The decision to immediately discontinue the liquefaction project came after power generator Exelon tried, and failed, to find a "suitable offer" to sell its majority stake in the project, Exelon spokesman Mark Rodgers later told S&P Global Platts. Abandoning the LNG project, while not its first choice, "better financially positions Exelon's generation business going forward," he said.
Beyond Exelon, equity partners in Annova LNG included midstream operator Enbridge, engineering firm Black & Veatch and construction contractor Kiewit.
While global price swings, shipping constraints and supply outages at existing terminals during a volatile 2020 have prompted a higher level of commercial engagement for some US developers so far this year, others, especially greenfield projects that are to be built from the ground up, have continued to struggle to secure sufficient long-term contracts to sanction the multi-billion dollar facilities.

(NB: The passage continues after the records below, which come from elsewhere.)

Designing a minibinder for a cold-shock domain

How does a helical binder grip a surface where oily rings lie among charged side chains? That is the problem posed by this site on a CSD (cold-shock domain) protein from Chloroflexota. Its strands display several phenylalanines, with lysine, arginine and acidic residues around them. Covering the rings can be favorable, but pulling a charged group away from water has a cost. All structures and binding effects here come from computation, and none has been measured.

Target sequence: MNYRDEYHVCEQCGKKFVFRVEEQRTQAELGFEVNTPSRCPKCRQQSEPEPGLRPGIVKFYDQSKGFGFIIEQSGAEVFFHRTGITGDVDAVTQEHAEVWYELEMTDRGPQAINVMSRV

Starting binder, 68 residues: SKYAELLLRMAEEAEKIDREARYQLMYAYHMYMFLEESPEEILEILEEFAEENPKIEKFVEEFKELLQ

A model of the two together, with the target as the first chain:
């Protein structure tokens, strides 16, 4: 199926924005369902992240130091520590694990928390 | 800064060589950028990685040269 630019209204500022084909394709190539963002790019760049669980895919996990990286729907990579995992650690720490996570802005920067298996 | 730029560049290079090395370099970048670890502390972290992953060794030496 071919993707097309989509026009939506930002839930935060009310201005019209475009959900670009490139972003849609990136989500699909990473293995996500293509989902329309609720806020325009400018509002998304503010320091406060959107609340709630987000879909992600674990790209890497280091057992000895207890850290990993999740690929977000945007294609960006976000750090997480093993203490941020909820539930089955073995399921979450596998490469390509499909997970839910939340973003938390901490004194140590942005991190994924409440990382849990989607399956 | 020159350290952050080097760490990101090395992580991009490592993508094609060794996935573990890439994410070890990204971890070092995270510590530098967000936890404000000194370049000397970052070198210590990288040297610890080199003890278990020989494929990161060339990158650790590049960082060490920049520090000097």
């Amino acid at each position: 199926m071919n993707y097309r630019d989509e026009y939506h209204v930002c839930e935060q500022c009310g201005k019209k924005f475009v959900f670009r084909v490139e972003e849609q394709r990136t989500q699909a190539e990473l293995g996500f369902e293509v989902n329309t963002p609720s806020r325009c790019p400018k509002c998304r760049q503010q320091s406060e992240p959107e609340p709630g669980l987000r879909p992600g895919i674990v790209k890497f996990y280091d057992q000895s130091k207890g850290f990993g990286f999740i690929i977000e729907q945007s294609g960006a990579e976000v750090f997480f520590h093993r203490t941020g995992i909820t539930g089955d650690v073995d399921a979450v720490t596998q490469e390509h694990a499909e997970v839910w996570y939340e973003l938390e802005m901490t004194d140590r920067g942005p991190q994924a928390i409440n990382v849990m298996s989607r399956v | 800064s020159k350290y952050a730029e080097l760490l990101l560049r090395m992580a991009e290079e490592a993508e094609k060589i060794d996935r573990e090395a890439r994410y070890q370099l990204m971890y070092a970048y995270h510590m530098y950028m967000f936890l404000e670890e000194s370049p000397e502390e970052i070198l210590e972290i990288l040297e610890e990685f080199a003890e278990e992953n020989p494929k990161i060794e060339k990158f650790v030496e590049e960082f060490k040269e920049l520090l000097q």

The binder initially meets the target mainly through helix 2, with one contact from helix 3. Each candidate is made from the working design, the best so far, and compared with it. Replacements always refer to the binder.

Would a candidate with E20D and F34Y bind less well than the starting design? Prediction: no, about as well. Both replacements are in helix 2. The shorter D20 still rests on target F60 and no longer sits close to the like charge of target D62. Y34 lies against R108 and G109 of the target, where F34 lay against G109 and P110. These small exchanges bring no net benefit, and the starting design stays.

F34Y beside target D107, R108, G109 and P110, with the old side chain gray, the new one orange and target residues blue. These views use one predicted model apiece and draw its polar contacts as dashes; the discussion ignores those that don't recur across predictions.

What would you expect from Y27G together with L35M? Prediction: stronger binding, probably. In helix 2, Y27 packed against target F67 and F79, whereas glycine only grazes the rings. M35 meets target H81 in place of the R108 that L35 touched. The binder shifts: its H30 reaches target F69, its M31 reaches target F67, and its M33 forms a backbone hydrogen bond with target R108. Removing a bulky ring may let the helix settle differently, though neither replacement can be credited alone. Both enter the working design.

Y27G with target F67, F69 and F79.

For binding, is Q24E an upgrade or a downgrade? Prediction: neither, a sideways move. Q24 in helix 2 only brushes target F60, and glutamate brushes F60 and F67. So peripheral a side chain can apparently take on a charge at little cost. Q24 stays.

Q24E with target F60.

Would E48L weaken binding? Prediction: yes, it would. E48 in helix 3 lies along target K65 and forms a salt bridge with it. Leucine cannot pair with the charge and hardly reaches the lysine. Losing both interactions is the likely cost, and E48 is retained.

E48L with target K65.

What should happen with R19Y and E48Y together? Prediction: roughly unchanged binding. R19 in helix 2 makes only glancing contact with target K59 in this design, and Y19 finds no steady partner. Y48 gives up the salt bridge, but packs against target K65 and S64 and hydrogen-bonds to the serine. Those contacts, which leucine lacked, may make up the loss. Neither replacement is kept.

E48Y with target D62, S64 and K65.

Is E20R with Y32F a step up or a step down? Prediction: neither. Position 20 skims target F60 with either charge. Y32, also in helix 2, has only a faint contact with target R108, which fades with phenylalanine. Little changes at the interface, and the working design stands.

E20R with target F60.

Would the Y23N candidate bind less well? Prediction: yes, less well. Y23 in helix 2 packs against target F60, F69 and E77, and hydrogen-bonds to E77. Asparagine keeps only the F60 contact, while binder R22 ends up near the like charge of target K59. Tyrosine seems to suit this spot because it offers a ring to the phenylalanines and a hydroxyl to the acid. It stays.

Annova had yet to announce any firm long-term contracts tied to supply from its terminal during more than six years of development, and it had not yet reached a final investment decision. Project CEO Omar Khayum recently left to take a vice president job at Canada's TC Energy.
Two other Brownsville liquefaction projects, NextDecade's up to 27 million mt/year Rio Grande LNG and Glenfarne Group's Texas LNG, which is expected to include 2 million mt/year of capacity in its first phase, have not yet been sanctioned. Only NextDecade has announced any firm long-term contracts, a single deal for 2 million mt/year with Shell.
Despite the decision by Annova LNG, Texas LNG remains on track for a final investment decision later this year or early in 2022, Chief Operating Officer Langtry Meyer said in an e-mail responding to questions.
NextDecade said March 18 that it was continuing work to as finalize commercial agreements needed to be able to sanction at least two trains at Rio Grande LNG later this year.
As for other greenfield developers, Pembina's proposed Jordan Cove LNG facility in Oregon has not announced any firm offtake agreements tied to its supply. On Feb. 25, Pembina said it could no longer predict when it would able to build the terminal. It said it was evaluating a path forward.
Tellurian hasn't provided an update in months on a target for a final investment decision on its proposed Driftwood LNG project in Louisiana. It said March 15 that it was working to clear debt off its balance sheet.
In a December 2017 interview with Platts, then-CEO Meg Gentle said that if the developer got into 2019 and didn't have commercial momentum toward FID, it might consider other options, including a potential sale of the project. Some two years later, Tellurian's only firm commitment in Driftwood is a $500 million investment from France's Total. Absent an FID by June, Total can walk away from the commitment.
Gentle left Tellurian in November 2020.